WORK ITEM = In the entries below, which lines run from the one with "Binder Glu31, which" through the one with "The next variant"? Repeat exactly those, both included, and no pictures.

EXTRACTED MATERIAL =
[Start of section]

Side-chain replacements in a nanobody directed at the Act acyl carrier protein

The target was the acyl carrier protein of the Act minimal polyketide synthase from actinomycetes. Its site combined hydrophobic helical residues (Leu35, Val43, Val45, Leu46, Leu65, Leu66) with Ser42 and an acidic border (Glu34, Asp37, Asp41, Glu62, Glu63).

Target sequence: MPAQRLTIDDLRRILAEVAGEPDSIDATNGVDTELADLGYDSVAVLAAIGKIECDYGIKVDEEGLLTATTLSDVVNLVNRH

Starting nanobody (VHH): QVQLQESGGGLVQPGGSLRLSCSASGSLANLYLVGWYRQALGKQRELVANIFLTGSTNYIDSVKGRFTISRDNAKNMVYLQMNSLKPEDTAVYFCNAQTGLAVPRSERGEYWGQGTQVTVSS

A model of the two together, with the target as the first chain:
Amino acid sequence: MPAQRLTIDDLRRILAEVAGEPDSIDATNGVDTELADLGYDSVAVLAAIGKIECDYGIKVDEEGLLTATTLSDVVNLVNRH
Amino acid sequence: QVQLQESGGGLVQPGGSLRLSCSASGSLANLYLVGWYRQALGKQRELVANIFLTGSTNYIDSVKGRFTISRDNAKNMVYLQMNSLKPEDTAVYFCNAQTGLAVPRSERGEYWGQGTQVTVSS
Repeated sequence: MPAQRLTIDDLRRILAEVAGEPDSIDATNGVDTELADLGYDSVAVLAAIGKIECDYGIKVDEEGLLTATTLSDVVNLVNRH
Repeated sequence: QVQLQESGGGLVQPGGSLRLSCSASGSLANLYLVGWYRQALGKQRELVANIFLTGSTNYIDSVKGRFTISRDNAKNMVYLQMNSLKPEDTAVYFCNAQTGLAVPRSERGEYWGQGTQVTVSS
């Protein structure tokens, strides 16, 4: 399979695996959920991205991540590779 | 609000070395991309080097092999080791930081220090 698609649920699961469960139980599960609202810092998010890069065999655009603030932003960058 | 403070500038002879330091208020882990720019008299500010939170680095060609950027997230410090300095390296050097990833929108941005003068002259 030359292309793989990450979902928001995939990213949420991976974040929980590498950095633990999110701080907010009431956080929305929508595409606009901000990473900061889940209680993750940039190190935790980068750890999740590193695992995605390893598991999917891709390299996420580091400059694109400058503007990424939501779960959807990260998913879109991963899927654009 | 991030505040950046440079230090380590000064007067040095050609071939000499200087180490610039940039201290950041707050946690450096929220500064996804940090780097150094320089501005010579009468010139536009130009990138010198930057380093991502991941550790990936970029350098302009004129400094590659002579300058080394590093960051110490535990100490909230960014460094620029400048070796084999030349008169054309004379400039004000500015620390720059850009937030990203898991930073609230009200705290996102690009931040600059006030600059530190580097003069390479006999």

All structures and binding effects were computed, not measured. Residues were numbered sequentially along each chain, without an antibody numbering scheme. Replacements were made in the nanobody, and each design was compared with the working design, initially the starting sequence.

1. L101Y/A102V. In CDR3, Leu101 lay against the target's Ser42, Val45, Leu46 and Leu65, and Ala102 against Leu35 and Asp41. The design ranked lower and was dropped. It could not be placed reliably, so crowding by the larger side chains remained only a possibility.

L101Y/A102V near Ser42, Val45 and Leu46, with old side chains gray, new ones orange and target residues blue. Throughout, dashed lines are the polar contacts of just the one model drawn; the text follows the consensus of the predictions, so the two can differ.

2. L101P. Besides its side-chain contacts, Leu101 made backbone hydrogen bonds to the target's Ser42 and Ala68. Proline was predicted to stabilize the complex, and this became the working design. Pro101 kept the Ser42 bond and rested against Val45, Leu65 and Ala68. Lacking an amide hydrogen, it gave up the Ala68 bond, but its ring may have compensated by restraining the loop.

[End of section]
[Start of section]

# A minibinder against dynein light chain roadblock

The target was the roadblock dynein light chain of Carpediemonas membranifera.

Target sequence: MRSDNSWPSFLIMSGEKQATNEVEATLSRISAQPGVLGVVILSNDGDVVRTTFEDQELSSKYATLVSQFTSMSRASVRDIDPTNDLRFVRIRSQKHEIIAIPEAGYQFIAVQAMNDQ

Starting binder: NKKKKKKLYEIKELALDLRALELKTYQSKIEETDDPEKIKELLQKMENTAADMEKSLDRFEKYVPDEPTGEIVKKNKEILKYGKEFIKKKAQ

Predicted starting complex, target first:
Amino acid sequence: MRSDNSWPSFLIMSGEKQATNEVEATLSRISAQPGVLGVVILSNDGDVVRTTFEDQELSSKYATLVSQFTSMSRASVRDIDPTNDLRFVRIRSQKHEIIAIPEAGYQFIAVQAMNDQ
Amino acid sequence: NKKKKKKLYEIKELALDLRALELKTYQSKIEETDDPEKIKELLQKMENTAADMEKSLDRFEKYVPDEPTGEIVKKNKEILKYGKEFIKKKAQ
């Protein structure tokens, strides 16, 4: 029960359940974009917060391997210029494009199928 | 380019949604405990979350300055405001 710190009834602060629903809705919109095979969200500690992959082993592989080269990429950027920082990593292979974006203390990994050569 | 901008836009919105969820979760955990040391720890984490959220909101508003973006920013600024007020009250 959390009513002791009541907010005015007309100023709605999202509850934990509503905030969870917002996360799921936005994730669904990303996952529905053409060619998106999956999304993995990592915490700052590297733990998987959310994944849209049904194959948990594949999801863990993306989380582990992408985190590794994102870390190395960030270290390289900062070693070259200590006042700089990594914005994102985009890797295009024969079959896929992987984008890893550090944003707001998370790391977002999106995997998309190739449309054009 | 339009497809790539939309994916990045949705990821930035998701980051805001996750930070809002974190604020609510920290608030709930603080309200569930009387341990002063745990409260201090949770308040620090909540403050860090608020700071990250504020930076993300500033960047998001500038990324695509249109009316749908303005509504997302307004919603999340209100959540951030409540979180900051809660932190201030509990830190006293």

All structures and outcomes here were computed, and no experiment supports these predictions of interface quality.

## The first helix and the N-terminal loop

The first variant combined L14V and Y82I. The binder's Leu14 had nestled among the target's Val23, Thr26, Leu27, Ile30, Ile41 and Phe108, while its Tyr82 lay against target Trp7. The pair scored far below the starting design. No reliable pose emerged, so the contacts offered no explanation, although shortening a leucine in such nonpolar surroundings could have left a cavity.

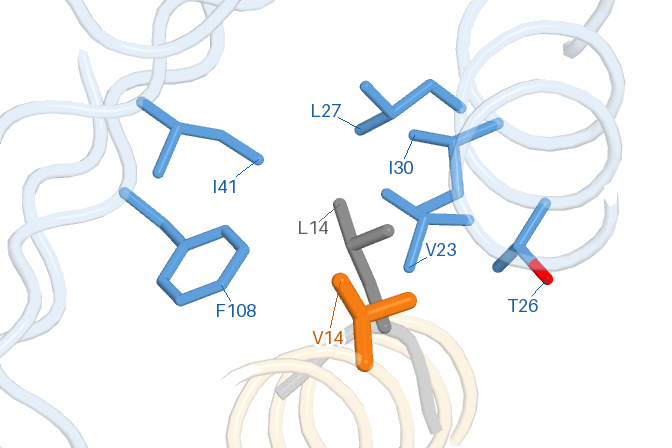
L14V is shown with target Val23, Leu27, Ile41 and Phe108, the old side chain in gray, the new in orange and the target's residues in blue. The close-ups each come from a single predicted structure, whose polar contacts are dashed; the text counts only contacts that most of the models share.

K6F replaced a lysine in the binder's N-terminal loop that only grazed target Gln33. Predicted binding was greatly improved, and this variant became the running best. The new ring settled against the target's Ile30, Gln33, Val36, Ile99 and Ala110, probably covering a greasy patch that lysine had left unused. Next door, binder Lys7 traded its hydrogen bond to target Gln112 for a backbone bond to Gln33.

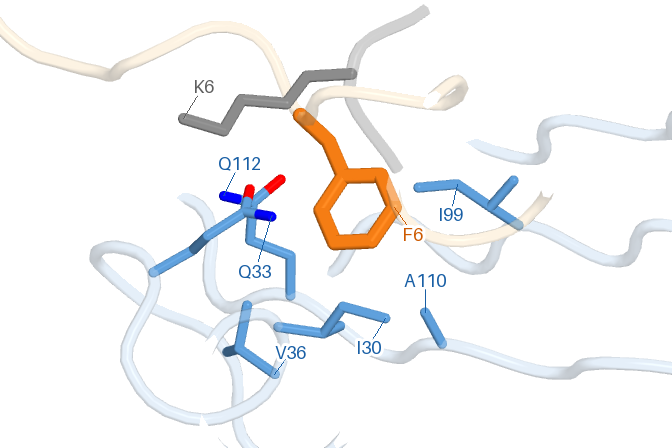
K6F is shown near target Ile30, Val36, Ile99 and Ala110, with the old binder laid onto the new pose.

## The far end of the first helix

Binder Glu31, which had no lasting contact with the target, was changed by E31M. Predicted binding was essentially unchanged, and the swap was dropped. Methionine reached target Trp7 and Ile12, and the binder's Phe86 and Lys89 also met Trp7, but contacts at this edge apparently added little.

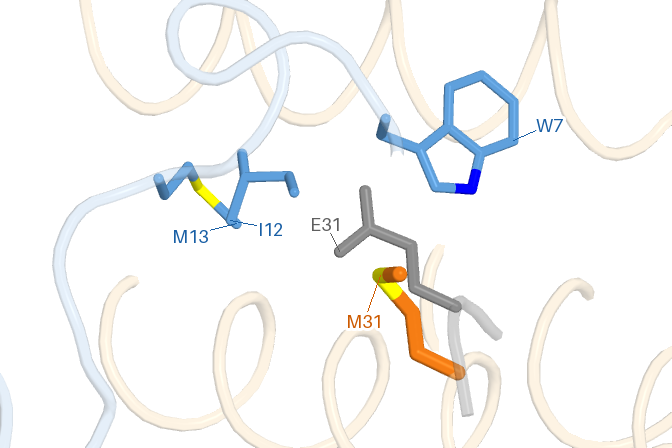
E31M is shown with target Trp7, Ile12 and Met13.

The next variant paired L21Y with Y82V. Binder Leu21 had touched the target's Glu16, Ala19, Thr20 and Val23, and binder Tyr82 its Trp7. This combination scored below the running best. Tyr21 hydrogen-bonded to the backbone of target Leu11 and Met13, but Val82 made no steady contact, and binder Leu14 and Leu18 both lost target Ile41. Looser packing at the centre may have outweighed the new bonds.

[End of section]

SOLUTION TO THIS TASK =
Binder Glu31, which had no lasting contact with the target, was changed by E31M. Predicted binding was essentially unchanged, and the swap was dropped. Methionine reached target Trp7 and Ile12, and the binder's Phe86 and Lys89 also met Trp7, but contacts at this edge apparently added little.

E31M is shown with target Trp7, Ile12 and Met13.

The next variant paired L21Y with Y82V. Binder Leu21 had touched the target's Glu16, Ala19, Thr20 and Val23, and binder Tyr82 its Trp7. This combination scored below the running best. Tyr21 hydrogen-bonded to the backbone of target Leu11 and Met13, but Val82 made no steady contact, and binder Leu14 and Leu18 both lost target Ile41. Looser packing at the centre may have outweighed the new bonds.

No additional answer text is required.